Higher water temperatures and more rain are likely to increase future algal blooms in the Baltic Sea. Consequently there is an increased risk of larger areas with anoxic basins.

Algae and cyanobacteria are often called phytoplankton, and are referred to as blooms when they grow in large quantities. Warm and calm weather are prime conditions for cyanobacteria, and in a relatively short time they can spread over huge areas.

However, if the wind starts to blow the water gets mixed and cyanobacteria will no longer be visible on the surface, but the growth continues at a deeper level.  Eventually the cyanobacteria sink to the bottom and consume oxygen when they decompose. This leads to larger areas of hypoxia - a lack of oxygen near the sea floor - in the Baltic Sea.

Anoxic basins kill bottom-living organisms, except organisms that have the ability to move. The lack of oxygen also releases phosphorus from bottom sediments which rises to the surface. Excess phosphorus in surface waters can be absorbed by cyanobacteria again and this process creates a continuous cycle.

This entire chain of events is clearly harmful for the ecosystem, as organisms have a continuously decreasing area to live in.

Increasing algal blooms in the future

In a changed climate with rising temperatures, the number of days that are favourable for cyanobacteria will increase. As water is heated the ice will melt earlier, releasing nutrients earlier in the season. Scientists estimate that precipitation will increase causing the Baltic Sea to be less saline but also causing an increase in the input of nutrients. Cyanobacteria thrive in fresh water and if more phosphorus is added they will thrive even more.

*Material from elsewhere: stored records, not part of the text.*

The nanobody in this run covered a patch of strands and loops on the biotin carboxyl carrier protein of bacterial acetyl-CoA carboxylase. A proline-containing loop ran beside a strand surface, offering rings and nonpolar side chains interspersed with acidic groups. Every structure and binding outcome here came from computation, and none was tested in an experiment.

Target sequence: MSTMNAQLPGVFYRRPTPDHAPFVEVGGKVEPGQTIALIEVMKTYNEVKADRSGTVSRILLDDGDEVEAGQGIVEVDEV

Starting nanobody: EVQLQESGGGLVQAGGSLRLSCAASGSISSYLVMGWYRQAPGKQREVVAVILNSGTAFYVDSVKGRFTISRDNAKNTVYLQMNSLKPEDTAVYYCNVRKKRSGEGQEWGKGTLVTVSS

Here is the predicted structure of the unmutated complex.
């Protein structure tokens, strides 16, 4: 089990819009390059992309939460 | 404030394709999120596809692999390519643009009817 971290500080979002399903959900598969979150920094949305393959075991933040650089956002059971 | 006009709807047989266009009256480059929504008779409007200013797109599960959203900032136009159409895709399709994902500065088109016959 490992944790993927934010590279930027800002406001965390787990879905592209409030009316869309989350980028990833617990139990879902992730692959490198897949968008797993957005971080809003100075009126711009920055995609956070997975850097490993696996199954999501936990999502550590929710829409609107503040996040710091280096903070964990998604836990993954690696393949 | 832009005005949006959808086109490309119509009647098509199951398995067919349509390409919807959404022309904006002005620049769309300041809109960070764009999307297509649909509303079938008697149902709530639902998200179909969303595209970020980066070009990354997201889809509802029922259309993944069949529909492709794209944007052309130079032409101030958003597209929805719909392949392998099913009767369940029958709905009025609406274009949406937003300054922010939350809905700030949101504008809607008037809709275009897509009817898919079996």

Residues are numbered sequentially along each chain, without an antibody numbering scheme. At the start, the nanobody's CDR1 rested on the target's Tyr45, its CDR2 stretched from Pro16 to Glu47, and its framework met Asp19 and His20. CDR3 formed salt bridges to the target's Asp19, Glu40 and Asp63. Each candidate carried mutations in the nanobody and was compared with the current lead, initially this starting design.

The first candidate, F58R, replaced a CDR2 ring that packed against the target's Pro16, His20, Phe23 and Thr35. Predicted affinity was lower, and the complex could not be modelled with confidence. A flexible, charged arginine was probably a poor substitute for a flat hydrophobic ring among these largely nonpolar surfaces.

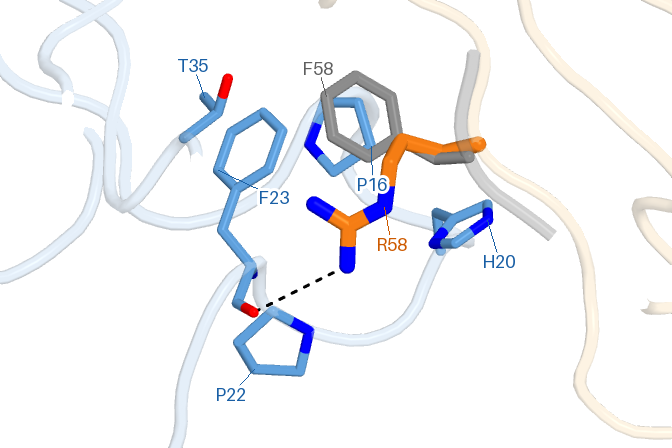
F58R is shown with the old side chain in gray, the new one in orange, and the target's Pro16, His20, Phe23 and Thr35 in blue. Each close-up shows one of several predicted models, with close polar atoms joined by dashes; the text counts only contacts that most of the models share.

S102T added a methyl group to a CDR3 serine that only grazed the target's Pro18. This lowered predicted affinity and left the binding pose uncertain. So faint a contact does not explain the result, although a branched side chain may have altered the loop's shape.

Higher water temperatures in combination with more rainfall leads to density stratification, with a layer of warm fresh water floating on top of denser salt water. Cyanobacteria will in other words be able to mass-reproduce in peace and quiet without the process of water being mixed.

Results show that climate change directly or indirectly would benefit the cyanobacteria’s mass reproduction in the Baltic Sea. This is likely to increase the extent of anoxic areas.

The increased amount of cyanobacteria in the water also affects the amount of light reaching the seabed. If the amount of light decreases, it will affect the species composition of benthic macro algae, plants and in the end fish and animals.